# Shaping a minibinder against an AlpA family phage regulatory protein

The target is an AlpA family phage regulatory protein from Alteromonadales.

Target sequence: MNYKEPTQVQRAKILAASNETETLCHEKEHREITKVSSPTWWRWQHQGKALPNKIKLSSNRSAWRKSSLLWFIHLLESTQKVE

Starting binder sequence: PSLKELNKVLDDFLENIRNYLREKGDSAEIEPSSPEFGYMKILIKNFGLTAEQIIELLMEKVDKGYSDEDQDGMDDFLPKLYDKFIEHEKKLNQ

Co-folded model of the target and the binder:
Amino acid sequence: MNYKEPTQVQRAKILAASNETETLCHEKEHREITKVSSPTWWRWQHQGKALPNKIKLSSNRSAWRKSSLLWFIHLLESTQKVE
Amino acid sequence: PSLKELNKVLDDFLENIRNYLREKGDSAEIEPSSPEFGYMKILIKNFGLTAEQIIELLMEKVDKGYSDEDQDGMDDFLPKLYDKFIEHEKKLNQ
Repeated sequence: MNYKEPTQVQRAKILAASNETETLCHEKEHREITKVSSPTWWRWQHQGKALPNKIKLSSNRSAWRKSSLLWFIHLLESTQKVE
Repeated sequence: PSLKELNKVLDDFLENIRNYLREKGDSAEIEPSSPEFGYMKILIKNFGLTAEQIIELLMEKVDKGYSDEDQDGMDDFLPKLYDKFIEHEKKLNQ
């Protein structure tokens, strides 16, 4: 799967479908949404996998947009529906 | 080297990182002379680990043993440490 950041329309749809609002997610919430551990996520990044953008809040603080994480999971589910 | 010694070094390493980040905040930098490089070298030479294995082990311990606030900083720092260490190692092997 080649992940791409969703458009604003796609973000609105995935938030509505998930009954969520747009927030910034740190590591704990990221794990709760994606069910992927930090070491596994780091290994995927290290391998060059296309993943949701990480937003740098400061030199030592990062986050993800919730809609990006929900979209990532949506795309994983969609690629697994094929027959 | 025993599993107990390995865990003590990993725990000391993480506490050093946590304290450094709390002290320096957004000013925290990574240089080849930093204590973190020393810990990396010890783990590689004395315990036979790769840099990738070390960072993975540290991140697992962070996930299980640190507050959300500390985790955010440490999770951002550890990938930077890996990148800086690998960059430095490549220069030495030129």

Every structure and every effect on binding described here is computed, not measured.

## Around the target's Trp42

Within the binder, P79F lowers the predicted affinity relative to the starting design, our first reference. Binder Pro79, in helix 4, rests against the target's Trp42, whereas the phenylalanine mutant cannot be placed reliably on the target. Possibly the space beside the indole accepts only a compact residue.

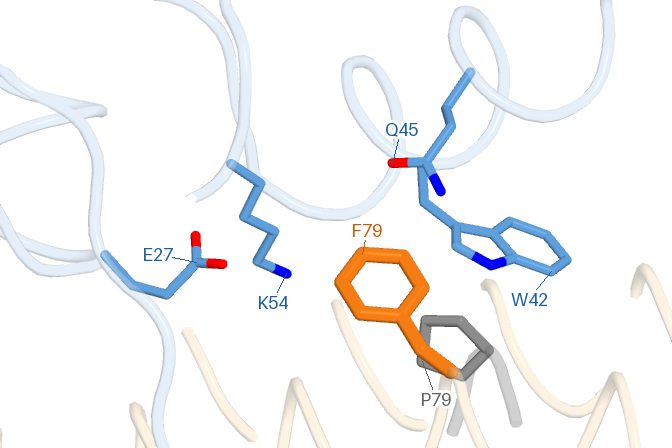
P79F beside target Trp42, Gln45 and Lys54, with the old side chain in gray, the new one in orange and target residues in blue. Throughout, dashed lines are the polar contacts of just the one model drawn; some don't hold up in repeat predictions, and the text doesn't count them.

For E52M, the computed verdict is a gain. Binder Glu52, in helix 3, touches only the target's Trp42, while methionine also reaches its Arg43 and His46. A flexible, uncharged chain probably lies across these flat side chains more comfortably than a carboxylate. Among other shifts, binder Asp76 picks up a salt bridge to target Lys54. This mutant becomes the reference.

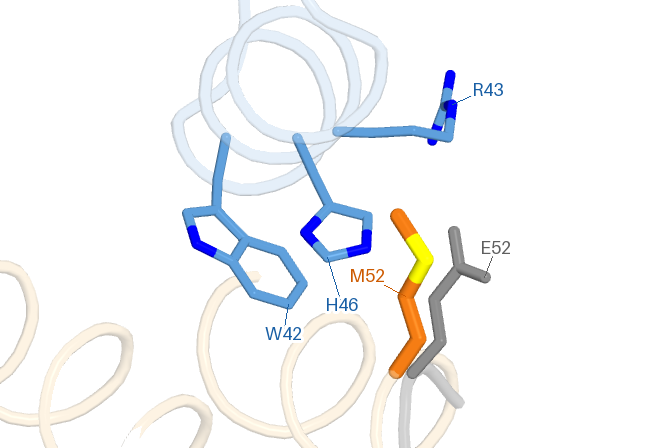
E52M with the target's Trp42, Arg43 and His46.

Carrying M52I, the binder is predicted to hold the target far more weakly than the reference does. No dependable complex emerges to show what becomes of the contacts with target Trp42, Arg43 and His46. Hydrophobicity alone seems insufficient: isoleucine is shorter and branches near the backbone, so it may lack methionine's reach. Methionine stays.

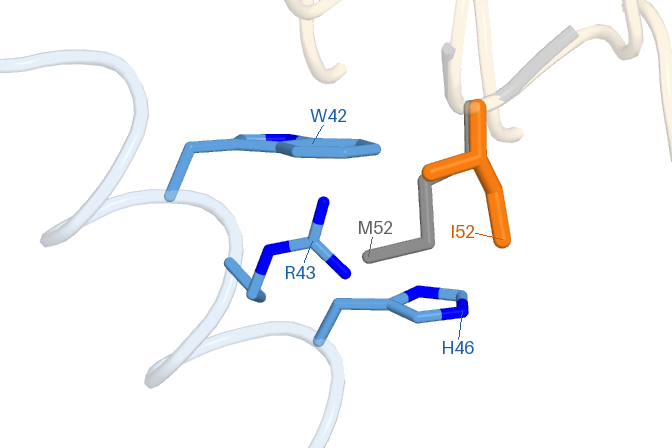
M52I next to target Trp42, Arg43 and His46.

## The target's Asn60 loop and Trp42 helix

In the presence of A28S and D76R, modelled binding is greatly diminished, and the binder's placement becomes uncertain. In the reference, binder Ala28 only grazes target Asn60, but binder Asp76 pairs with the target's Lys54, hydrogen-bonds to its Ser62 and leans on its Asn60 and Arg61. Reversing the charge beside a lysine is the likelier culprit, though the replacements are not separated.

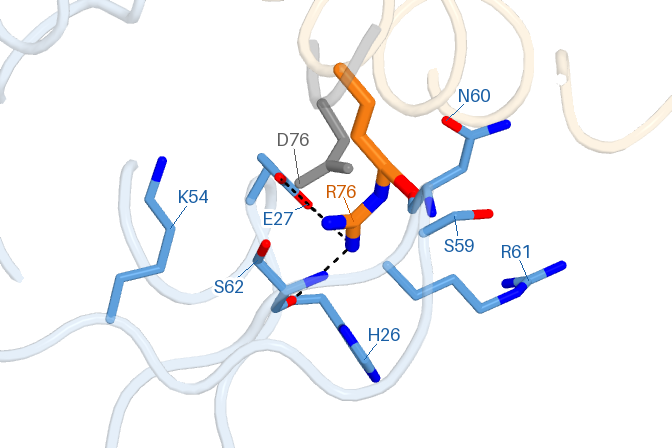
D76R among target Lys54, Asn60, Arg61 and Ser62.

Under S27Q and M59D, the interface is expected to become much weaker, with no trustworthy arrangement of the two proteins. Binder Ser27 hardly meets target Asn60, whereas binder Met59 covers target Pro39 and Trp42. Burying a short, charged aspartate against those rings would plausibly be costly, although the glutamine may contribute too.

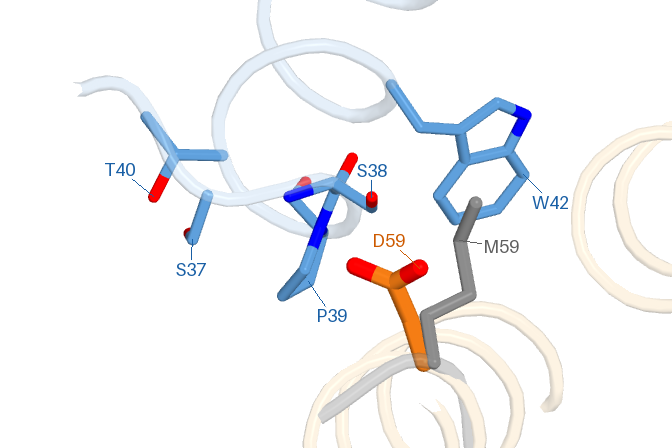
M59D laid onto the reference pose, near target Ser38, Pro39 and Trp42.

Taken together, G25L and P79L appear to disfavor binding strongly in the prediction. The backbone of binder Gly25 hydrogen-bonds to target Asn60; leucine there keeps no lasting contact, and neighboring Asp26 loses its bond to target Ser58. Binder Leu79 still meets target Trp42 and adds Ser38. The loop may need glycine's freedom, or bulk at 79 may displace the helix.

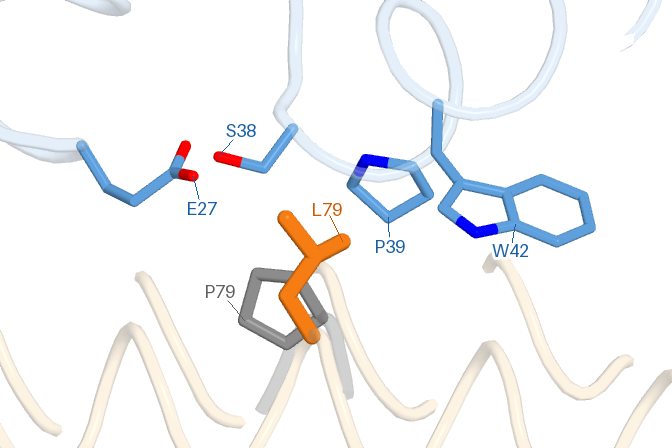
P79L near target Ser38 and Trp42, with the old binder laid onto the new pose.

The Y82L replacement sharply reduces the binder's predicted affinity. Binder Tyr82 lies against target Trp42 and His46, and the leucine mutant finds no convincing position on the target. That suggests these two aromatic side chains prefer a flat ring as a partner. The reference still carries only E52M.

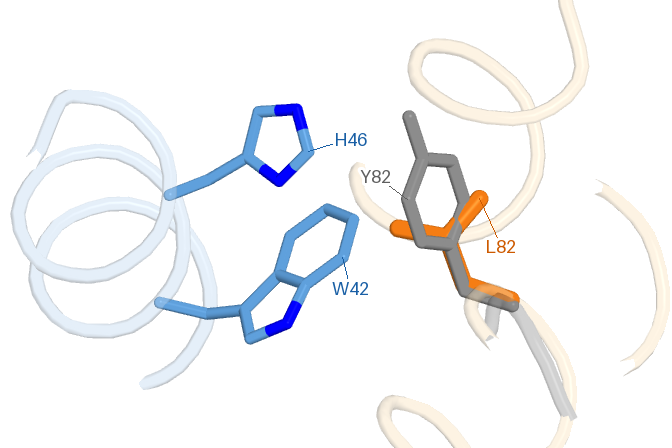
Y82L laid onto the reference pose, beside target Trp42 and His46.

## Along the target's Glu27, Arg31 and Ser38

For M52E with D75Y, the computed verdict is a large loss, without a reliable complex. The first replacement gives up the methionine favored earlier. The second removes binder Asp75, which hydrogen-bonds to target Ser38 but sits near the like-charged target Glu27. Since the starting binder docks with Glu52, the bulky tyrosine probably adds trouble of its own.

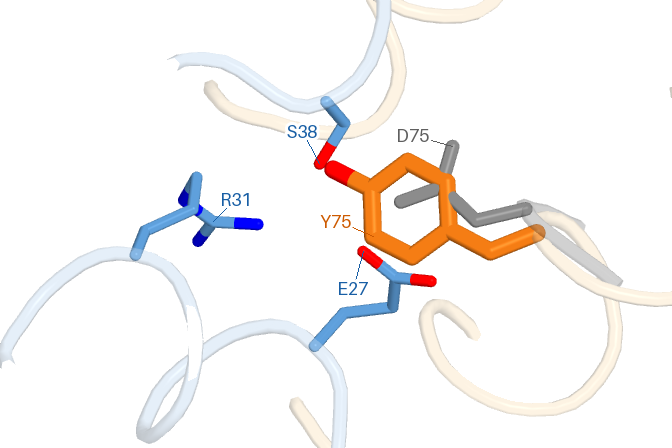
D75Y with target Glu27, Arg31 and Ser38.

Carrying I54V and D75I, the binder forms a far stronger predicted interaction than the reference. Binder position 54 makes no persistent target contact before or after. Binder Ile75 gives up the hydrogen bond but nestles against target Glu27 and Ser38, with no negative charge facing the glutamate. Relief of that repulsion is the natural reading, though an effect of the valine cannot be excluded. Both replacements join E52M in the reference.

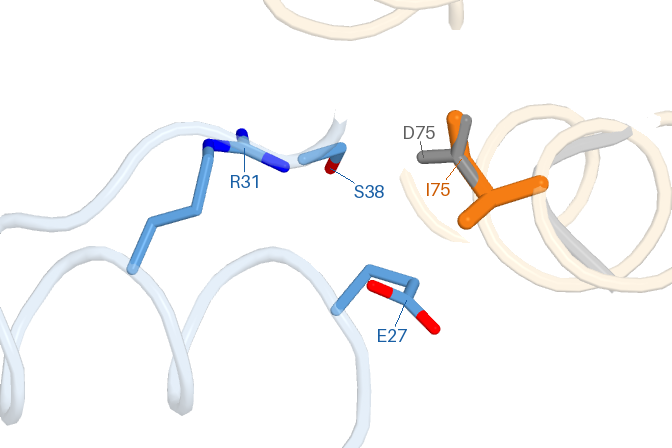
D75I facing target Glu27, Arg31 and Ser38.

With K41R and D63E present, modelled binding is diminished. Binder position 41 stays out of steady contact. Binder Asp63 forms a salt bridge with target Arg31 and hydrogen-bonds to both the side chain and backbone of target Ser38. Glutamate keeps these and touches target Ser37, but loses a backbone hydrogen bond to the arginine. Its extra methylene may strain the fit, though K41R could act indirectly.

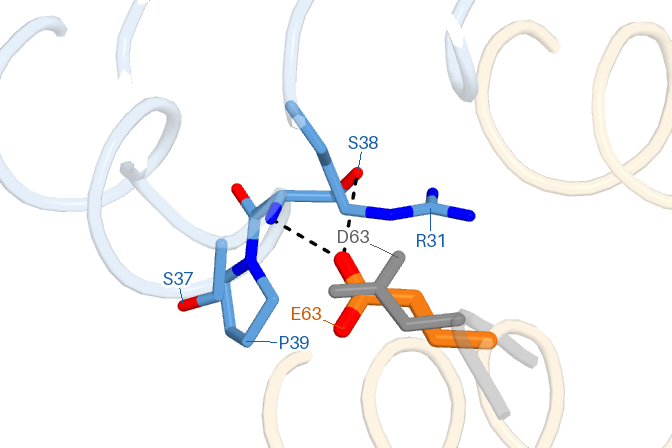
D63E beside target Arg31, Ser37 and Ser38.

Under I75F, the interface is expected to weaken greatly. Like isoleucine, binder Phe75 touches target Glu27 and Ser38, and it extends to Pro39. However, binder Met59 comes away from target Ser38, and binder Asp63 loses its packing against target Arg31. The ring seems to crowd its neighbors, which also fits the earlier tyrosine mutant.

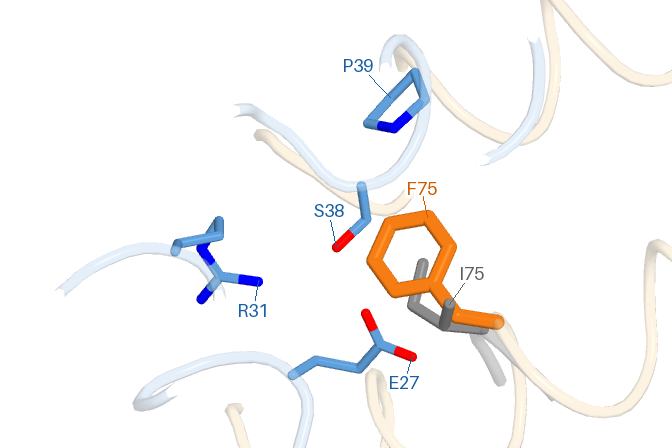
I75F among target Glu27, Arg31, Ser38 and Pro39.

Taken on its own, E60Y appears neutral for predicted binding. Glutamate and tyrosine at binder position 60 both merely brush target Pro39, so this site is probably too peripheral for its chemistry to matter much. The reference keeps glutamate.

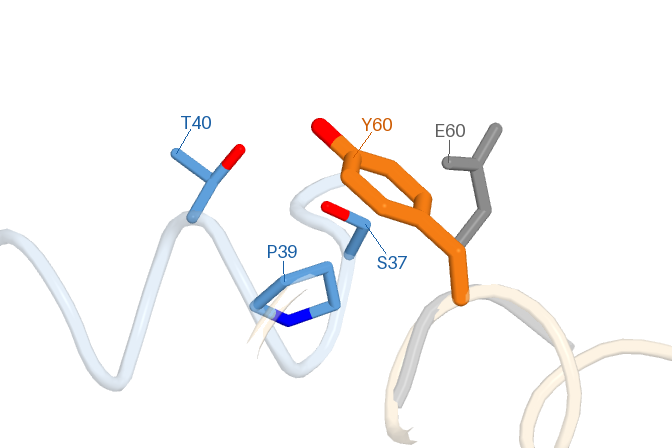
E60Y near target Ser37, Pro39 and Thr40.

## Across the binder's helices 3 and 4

◆ Exercise instructions
Whatever pictures the records hold, omit them; give again exactly the lines from the one containing "Carrying I54V and" through the one containing "I75F among target".

◆ Response
Carrying I54V and D75I, the binder forms a far stronger predicted interaction than the reference. Binder position 54 makes no persistent target contact before or after. Binder Ile75 gives up the hydrogen bond but nestles against target Glu27 and Ser38, with no negative charge facing the glutamate. Relief of that repulsion is the natural reading, though an effect of the valine cannot be excluded. Both replacements join E52M in the reference.

D75I facing target Glu27, Arg31 and Ser38.

With K41R and D63E present, modelled binding is diminished. Binder position 41 stays out of steady contact. Binder Asp63 forms a salt bridge with target Arg31 and hydrogen-bonds to both the side chain and backbone of target Ser38. Glutamate keeps these and touches target Ser37, but loses a backbone hydrogen bond to the arginine. Its extra methylene may strain the fit, though K41R could act indirectly.

D63E beside target Arg31, Ser37 and Ser38.

Under I75F, the interface is expected to weaken greatly. Like isoleucine, binder Phe75 touches target Glu27 and Ser38, and it extends to Pro39. However, binder Met59 comes away from target Ser38, and binder Asp63 loses its packing against target Arg31. The ring seems to crowd its neighbors, which also fits the earlier tyrosine mutant.

I75F among target Glu27, Arg31, Ser38 and Pro39.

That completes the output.